Mr. Coffin said some bank services are not giving customers what they want, creating an opening for nonbank aggregators. "There's still banks out there that are trying to charge for this service," he said.
And if the somewhat intangible incentives at LowerMyBills.com and AOL have brought in a healthy number of users, the chance of earning reward points by using a credit card site as a bill-pay aggregator should be even more attractive, according to Yodlee's Mr. Ferguson.
He said a major card issuer has been testing his company's software since November and is expected to unveil a bill-pay feature by the end of April. A second top-five issuer has also signed up with Yodlee, he said.

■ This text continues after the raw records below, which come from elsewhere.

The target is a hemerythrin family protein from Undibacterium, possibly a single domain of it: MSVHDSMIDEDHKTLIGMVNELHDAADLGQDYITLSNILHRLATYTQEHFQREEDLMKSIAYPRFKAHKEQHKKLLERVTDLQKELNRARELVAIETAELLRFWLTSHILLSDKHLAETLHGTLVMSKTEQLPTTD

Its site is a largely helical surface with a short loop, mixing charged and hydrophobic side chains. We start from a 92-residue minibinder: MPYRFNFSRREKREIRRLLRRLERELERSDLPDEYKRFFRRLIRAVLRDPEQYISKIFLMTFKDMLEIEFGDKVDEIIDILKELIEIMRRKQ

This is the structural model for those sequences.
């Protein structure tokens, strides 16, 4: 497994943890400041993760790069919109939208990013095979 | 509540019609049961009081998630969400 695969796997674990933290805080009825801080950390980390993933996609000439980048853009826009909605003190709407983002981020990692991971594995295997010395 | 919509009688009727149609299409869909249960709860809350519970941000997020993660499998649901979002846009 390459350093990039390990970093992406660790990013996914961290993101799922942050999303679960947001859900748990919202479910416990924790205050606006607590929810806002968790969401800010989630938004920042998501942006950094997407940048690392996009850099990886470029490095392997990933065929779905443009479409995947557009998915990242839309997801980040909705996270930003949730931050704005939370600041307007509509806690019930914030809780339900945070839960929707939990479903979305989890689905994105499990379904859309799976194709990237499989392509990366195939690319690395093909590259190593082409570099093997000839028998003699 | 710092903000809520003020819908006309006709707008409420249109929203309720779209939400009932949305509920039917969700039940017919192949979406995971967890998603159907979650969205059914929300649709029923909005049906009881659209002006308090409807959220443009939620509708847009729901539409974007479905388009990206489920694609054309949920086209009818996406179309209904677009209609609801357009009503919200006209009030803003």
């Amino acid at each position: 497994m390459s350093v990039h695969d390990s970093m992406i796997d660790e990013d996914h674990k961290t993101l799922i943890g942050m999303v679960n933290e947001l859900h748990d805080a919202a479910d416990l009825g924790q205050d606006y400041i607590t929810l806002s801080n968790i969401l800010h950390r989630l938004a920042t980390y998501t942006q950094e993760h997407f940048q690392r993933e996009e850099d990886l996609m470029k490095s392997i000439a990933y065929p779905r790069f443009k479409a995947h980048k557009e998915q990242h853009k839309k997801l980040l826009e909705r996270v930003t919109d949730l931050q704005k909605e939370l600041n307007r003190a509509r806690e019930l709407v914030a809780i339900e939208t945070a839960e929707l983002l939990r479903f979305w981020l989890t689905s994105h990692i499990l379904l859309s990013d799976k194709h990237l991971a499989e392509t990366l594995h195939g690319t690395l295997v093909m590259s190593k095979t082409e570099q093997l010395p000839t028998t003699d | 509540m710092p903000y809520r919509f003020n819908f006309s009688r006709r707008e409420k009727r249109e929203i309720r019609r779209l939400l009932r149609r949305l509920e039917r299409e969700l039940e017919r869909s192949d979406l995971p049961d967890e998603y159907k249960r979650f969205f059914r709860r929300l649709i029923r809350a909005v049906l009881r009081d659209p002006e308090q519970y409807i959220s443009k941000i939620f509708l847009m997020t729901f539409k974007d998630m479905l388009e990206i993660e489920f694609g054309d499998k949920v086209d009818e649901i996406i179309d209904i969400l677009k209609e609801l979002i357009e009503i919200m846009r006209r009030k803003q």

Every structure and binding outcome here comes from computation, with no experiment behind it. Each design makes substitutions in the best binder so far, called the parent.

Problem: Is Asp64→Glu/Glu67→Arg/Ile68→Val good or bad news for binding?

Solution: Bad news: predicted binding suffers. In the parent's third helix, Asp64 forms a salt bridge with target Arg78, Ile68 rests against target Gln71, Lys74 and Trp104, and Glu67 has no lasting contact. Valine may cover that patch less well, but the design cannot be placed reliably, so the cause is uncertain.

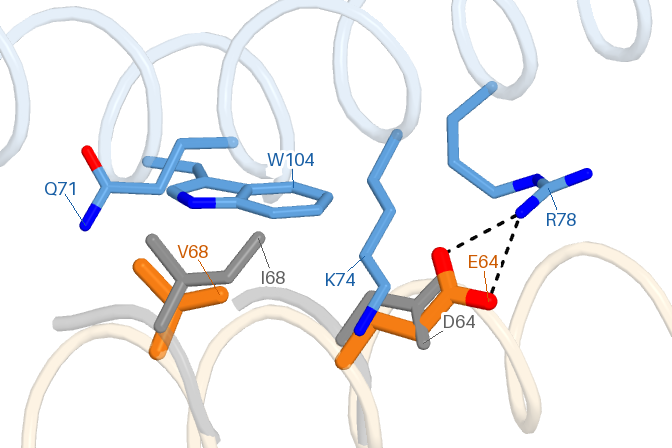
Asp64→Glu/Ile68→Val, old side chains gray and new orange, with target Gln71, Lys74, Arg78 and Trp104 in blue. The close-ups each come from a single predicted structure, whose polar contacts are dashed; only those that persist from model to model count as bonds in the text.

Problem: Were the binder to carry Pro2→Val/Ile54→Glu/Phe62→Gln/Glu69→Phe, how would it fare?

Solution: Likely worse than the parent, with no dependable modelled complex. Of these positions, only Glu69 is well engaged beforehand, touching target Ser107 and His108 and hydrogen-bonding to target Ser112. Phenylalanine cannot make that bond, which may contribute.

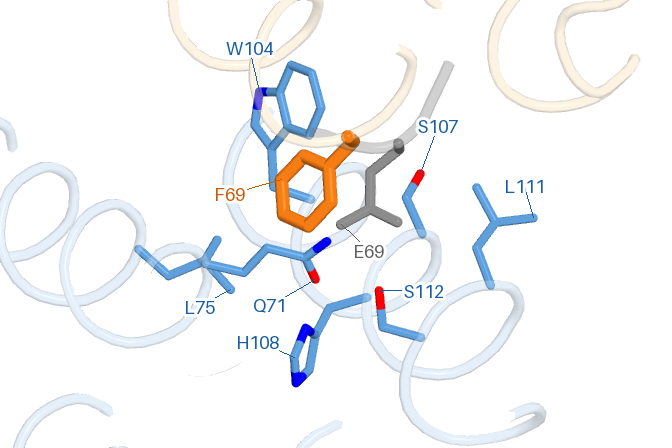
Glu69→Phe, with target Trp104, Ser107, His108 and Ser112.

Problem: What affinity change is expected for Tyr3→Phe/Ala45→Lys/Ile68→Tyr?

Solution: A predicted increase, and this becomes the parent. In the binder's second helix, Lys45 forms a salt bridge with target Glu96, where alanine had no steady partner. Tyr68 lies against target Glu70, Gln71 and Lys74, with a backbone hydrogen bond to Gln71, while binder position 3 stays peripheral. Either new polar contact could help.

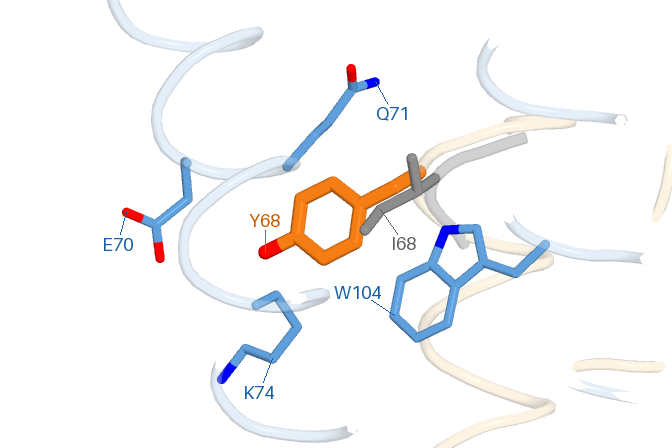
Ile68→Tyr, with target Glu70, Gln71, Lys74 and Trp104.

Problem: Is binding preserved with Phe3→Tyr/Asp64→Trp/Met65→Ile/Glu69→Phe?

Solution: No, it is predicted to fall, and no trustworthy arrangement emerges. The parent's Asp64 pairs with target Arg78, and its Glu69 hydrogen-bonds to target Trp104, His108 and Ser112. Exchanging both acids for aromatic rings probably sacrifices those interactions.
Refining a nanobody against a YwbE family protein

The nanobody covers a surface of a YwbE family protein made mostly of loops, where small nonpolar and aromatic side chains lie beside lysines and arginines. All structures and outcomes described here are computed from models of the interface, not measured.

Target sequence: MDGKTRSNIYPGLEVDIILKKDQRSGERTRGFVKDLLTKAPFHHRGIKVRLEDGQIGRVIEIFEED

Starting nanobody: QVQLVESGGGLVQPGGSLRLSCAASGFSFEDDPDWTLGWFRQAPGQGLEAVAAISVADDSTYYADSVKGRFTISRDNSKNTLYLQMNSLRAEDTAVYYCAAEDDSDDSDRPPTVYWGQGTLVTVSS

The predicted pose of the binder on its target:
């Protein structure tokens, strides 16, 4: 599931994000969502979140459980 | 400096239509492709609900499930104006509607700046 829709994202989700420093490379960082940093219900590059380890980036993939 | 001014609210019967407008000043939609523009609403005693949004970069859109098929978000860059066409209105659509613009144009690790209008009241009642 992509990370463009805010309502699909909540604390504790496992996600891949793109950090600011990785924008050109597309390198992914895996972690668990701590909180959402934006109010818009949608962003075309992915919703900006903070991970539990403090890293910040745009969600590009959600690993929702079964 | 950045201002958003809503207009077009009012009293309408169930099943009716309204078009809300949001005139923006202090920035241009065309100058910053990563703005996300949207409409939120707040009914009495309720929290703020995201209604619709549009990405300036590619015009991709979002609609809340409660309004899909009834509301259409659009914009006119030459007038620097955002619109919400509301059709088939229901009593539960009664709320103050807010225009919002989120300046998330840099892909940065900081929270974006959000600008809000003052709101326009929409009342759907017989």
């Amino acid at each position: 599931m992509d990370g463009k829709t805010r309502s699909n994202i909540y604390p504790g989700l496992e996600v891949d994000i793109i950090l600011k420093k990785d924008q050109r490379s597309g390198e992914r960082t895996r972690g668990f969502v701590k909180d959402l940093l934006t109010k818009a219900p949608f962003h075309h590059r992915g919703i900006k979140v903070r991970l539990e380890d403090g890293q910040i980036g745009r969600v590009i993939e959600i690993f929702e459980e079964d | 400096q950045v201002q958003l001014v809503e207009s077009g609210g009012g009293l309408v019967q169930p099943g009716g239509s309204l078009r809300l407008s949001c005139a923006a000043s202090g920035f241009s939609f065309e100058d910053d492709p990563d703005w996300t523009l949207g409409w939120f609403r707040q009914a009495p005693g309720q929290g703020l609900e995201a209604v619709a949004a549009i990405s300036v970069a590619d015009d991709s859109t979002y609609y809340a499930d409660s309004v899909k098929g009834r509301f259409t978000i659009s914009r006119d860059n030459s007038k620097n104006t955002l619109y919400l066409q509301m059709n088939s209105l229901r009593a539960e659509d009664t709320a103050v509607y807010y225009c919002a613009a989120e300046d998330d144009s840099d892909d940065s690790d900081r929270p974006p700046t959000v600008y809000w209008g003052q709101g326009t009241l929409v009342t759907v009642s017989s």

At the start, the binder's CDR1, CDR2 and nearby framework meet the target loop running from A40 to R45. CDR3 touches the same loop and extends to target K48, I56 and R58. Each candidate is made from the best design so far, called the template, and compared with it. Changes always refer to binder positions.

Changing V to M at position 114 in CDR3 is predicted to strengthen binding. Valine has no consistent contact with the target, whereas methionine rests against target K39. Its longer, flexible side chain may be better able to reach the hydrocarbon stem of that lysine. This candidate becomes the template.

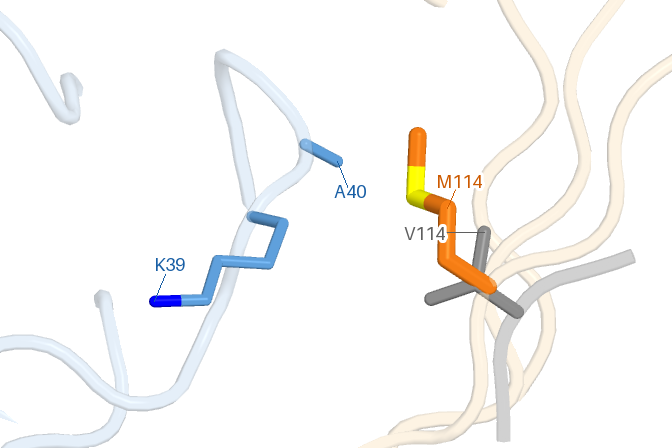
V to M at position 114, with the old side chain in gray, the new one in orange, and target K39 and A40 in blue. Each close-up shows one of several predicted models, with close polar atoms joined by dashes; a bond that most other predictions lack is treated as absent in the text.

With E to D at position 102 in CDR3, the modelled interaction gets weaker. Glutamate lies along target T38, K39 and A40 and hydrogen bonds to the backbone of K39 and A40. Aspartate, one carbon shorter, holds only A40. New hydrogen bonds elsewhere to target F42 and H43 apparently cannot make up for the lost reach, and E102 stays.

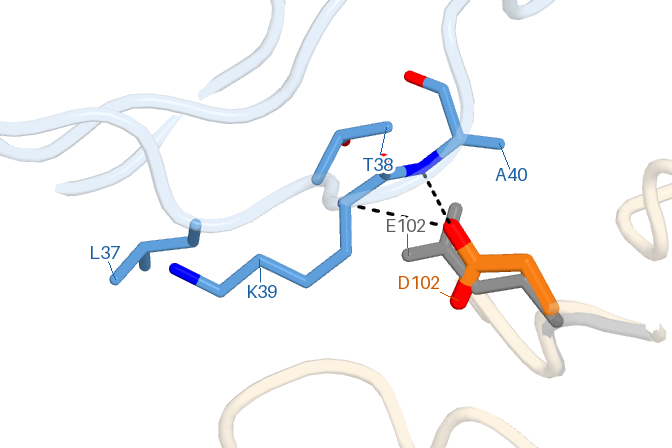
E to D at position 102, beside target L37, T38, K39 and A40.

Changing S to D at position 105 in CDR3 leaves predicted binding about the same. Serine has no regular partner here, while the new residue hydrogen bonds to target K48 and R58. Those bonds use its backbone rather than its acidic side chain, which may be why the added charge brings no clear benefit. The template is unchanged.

According to The Nilson Report, the five biggest card issuers are JPMorgan Chase & Co., Citigroup Inc., MBNA Corp., American Express Co., and Bank of America. Citi said it is not planning a card-based bill-pay service; none of the other companies responded to inquiries about their potential plans to offer bill-pay features.
Ms. Robertson said that with consolidated bill-pay sites becoming more common, banks should respond by promoting features nonbanks cannot match - the ability to see multiple account balances at once, for instance, or to pay different bills from different accounts. This is "a unique strength for banks," she said.
A handful of the earlier nonbank aggregators that charged a fee are still around but not really thriving, such as Yahoo Bill Pay, Ms. Robertson noted. "Some nonbanks offer this functionality almost as an aside, and few promote them and position them very strongly," she said. Despite the growth reported by sites such as LowerMyBills and AOL, banks' ties to their customers should give them an advantage, Ms. Robertson said.
"I don't think banks need to worry," she said. "I just think they need to be aware and they need to keep tabs on what their nonbank competitors are doing."